Stored data entries
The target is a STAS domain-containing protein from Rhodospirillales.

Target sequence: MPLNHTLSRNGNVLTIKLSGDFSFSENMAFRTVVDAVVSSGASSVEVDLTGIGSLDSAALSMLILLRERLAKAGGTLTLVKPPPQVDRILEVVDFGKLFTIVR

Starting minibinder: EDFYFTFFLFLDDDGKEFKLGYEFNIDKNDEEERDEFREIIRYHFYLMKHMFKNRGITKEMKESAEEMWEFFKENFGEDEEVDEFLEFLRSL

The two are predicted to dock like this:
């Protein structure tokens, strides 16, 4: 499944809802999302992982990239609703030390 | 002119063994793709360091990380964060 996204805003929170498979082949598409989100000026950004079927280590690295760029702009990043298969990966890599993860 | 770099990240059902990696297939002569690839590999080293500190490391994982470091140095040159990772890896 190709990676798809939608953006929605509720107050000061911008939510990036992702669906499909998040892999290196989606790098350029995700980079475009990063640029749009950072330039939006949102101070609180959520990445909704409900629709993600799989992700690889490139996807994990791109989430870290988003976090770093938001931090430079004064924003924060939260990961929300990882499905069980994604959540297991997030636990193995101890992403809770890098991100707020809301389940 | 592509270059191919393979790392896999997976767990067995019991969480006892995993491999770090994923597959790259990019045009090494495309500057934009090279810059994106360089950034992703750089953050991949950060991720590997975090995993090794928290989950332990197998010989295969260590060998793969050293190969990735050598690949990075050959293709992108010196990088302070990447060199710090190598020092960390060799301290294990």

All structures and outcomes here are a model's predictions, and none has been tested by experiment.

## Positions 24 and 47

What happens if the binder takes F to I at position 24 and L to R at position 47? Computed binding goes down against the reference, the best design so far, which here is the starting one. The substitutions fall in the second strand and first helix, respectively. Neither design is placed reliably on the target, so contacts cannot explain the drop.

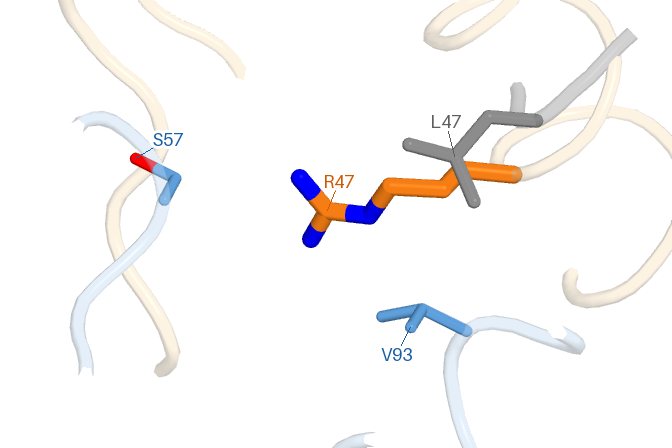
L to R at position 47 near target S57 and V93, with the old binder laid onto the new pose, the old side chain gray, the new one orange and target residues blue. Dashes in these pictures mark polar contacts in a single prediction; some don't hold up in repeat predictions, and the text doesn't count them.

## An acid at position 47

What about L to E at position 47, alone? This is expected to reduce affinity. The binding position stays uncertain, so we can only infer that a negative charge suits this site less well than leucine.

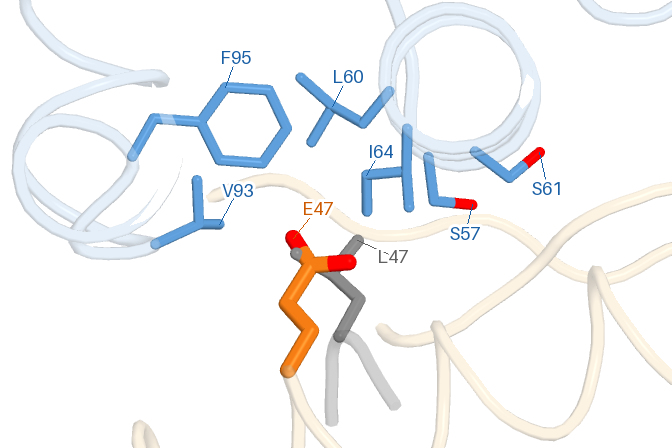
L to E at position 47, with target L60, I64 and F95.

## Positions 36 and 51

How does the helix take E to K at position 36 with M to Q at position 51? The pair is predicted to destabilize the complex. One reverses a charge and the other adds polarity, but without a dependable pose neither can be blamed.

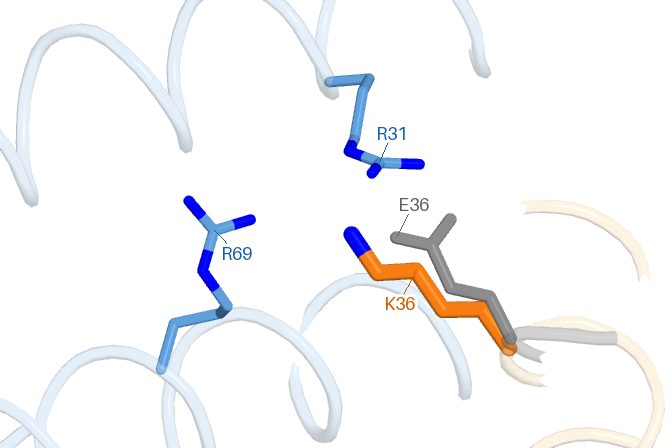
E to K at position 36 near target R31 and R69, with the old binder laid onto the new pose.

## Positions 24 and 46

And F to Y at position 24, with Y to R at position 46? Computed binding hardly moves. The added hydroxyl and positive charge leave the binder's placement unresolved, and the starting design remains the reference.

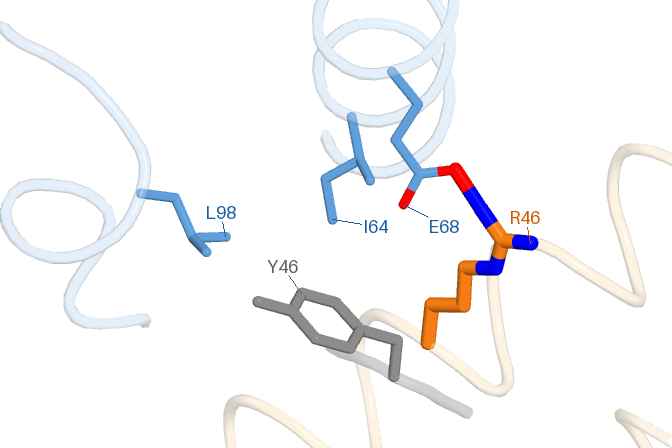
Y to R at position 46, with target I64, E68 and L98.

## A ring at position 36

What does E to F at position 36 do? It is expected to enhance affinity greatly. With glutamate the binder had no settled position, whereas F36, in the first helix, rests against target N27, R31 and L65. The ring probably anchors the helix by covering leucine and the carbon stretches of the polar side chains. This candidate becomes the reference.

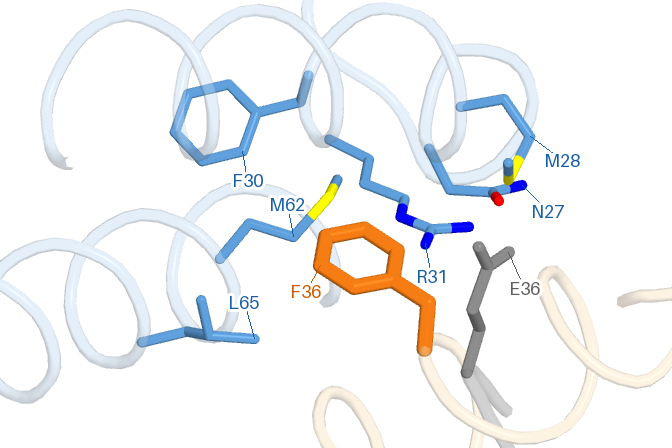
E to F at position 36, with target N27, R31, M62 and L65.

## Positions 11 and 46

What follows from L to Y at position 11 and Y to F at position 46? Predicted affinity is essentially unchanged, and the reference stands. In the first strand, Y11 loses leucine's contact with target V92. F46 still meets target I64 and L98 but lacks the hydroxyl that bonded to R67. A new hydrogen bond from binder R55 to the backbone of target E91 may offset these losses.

- [WORK REQUEST]: Your answer must be the lines from the one containing "E to K at position 36 near" through the final line of the entries, duplicated exactly, with both ends kept and all pictures left out.

- [RESULT OF THE TASK]:
E to K at position 36 near target R31 and R69, with the old binder laid onto the new pose.

## Positions 24 and 46

And F to Y at position 24, with Y to R at position 46? Computed binding hardly moves. The added hydroxyl and positive charge leave the binder's placement unresolved, and the starting design remains the reference.

Y to R at position 46, with target I64, E68 and L98.

## A ring at position 36

What does E to F at position 36 do? It is expected to enhance affinity greatly. With glutamate the binder had no settled position, whereas F36, in the first helix, rests against target N27, R31 and L65. The ring probably anchors the helix by covering leucine and the carbon stretches of the polar side chains. This candidate becomes the reference.

E to F at position 36, with target N27, R31, M62 and L65.

## Positions 11 and 46

What follows from L to Y at position 11 and Y to F at position 46? Predicted affinity is essentially unchanged, and the reference stands. In the first strand, Y11 loses leucine's contact with target V92. F46 still meets target I64 and L98 but lacks the hydroxyl that bonded to R67. A new hydrogen bond from binder R55 to the backbone of target E91 may offset these losses.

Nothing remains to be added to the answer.